В апреле 1565 года Титу Куси отправил нескольких индей­цев в Лиму с требованием немедленной платы наличными, чтобы покрыть расходы, связанные с выходом на территорию Перу, оккупированную испанцами. Президент Кастро сообщал: Инка попросил сделать так, чтобы «ему не пришлось прийти в Лиму, где ему придется растратить свое состояние, а потом оказаться вынужденным продавать свое платье, как это было с его братом Сайри-Тупаком». Он говорит, что Сайри-Тупак по­тратил свыше 10 тысяч песо на то, чтобы явиться в этот город, а также на приобретение двух кувшинов и золотой вазы, кото­рые он подарил маркизу Каньете и которые, как говорят, сто­или 5 тысяч песо. «Я ему ответил, что ему не обязательно да­рить мне что-либо... А чтобы доставить ему удовольствие, я по­слал ему отрез парчи и узорчатой ткани и одел его слуг за свой счет».

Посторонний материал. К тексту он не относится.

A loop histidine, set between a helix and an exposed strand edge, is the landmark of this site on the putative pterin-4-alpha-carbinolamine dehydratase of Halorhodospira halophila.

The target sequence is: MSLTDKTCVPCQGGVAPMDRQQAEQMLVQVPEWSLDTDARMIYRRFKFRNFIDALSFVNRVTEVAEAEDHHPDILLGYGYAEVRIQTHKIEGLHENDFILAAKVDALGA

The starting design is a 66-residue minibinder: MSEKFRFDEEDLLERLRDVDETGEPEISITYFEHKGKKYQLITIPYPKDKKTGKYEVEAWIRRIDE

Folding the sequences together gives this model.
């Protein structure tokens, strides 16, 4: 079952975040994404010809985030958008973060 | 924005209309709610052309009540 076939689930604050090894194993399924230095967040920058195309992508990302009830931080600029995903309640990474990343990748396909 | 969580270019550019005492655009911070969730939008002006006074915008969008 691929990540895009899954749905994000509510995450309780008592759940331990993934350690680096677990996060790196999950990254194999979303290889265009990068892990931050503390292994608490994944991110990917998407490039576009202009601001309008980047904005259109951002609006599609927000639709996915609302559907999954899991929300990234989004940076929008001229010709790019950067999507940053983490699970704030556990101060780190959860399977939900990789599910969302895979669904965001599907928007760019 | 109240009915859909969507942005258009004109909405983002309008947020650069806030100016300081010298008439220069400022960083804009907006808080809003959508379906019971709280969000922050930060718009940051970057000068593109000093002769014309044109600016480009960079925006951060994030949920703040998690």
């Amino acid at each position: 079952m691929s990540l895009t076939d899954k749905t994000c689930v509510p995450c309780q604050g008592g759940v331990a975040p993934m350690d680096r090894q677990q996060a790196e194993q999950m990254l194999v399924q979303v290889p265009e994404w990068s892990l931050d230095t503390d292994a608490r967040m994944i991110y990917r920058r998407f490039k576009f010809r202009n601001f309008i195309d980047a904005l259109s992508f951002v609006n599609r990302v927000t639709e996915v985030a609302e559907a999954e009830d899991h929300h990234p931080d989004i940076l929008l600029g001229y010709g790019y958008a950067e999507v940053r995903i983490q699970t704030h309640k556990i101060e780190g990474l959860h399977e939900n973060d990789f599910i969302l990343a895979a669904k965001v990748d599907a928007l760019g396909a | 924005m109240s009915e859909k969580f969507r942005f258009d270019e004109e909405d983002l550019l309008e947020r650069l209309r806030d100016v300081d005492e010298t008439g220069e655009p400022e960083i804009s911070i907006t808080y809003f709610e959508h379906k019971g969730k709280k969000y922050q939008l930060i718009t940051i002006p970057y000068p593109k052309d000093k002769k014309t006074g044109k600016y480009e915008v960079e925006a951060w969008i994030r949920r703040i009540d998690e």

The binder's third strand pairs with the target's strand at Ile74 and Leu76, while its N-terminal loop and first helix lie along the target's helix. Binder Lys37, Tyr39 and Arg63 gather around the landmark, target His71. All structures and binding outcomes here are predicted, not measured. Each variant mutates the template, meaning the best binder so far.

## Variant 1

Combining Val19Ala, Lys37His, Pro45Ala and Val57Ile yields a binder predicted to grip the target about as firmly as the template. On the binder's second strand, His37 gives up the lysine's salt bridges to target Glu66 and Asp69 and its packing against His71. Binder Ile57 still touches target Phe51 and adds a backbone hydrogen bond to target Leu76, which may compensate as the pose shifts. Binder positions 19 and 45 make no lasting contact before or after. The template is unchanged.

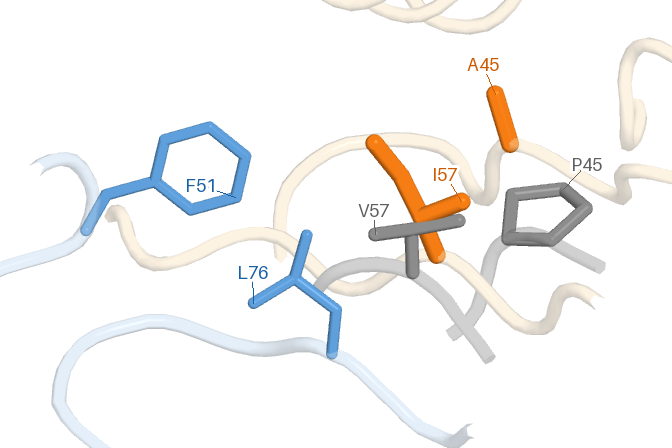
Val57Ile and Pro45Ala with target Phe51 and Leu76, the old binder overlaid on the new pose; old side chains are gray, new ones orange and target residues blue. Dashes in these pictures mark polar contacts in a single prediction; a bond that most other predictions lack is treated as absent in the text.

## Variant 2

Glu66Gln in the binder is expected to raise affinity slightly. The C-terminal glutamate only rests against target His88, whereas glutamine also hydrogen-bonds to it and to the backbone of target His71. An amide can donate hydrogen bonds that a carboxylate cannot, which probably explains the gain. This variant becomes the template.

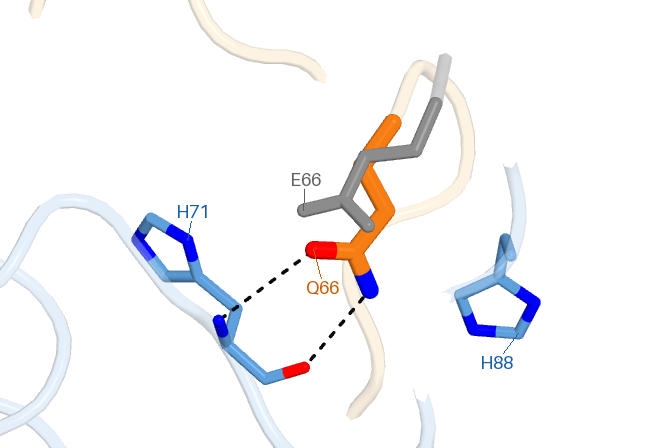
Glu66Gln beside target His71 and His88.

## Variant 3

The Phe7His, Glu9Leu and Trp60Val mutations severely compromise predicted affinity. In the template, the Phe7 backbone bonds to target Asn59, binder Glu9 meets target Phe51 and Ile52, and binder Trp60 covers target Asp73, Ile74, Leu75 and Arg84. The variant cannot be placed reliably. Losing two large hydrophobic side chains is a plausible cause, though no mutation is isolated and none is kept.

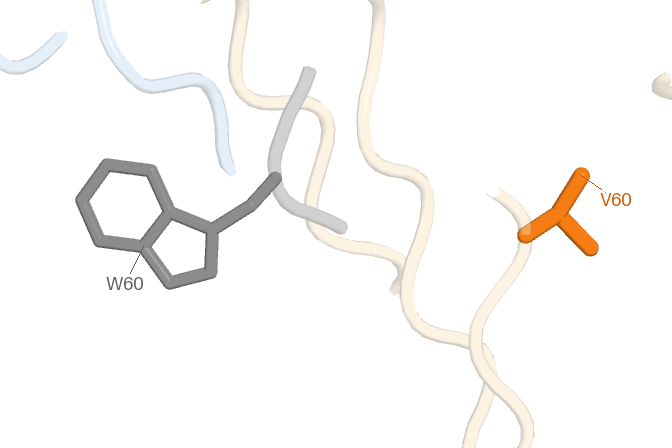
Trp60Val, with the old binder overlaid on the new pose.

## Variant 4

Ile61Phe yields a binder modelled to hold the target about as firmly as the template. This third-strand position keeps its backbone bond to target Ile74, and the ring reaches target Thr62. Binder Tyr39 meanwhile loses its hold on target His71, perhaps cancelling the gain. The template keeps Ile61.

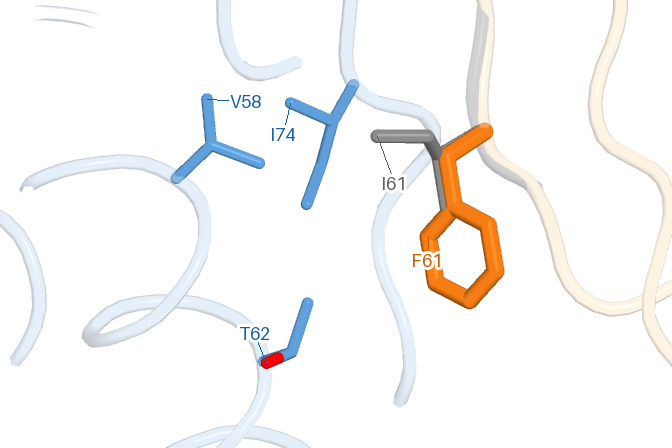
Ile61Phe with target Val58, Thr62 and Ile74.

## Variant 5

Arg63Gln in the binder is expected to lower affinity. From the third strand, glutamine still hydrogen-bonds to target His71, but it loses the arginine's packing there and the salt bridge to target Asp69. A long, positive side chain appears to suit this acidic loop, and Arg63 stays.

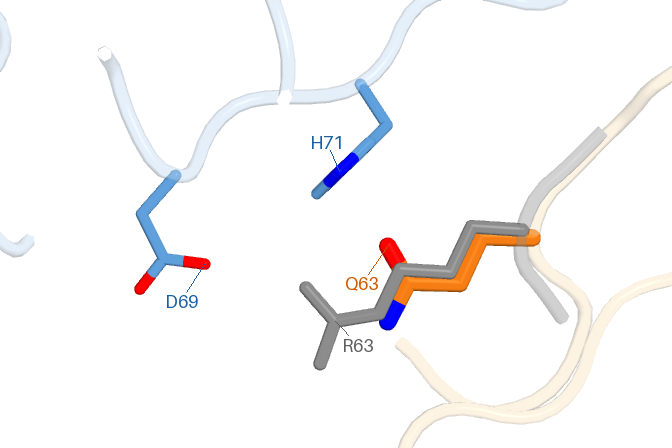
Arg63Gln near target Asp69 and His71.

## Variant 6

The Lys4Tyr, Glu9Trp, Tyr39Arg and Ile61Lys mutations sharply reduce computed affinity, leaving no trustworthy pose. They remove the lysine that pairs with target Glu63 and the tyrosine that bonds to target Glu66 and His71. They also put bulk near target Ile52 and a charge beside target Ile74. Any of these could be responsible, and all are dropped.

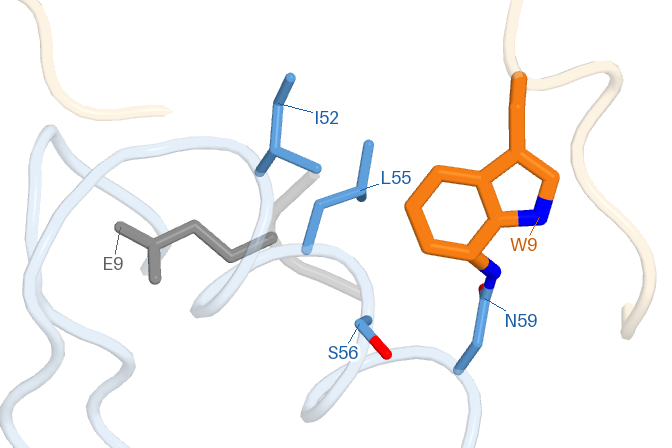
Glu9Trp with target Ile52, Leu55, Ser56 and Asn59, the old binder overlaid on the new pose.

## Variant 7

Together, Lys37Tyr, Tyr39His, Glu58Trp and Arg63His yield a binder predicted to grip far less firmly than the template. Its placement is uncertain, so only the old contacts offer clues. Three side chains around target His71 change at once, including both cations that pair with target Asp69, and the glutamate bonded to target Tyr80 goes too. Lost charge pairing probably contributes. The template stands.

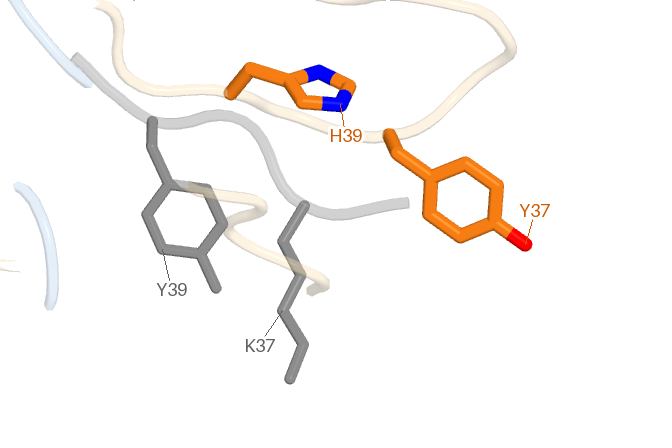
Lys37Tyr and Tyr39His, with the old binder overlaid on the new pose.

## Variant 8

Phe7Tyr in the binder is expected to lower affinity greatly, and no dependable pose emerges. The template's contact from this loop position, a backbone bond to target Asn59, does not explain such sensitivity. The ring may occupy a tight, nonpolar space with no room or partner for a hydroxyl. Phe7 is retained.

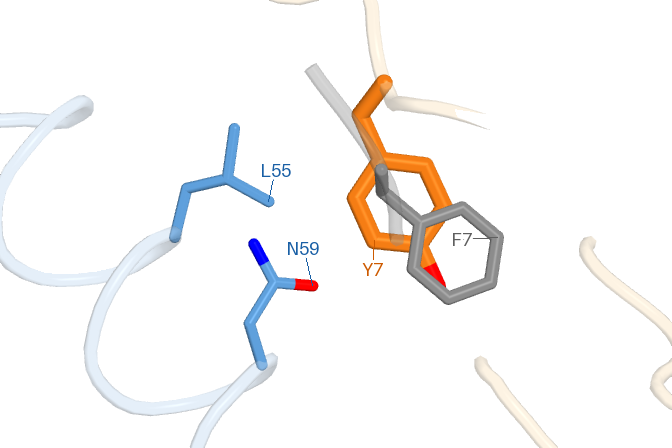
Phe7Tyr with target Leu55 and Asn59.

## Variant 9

К сожалению, казначей Гарсия де Мело не оставил ника­ких описаний своих поездок в Вилькабамбу. Но теперь власти Куско решили отправить свое собственное посольство, и их посланник Диего Родригес де Фигероа написал восхитительно подробный отчет о своем путешествии. С точки зрения дипло­матии миссия Родригеса, как оказалось, достигла некоторого успеха в уже продолжающихся переговорах. Индейцы, которые двумя неделями раньше находились с Кастро в Лиме, возвра­тились с «восемью ярдами желтой парчи» и письмами, излага­ющими предложение губернатора, в то время как 14 мая Род­ригес уже был у Титу Куси. Родригес обсудил эти предложения с Инкой. Было достигнуто соглашение, что Титу Куси либо останется там, где и был, и примет гарнизон испанских коло­нистов в Вилькабамбе, либо в течение двух лет он появится на территории Перу и поселится рядом с Куско или Уамангой, оставив испанского коррехидора управлять Вилькабамбой.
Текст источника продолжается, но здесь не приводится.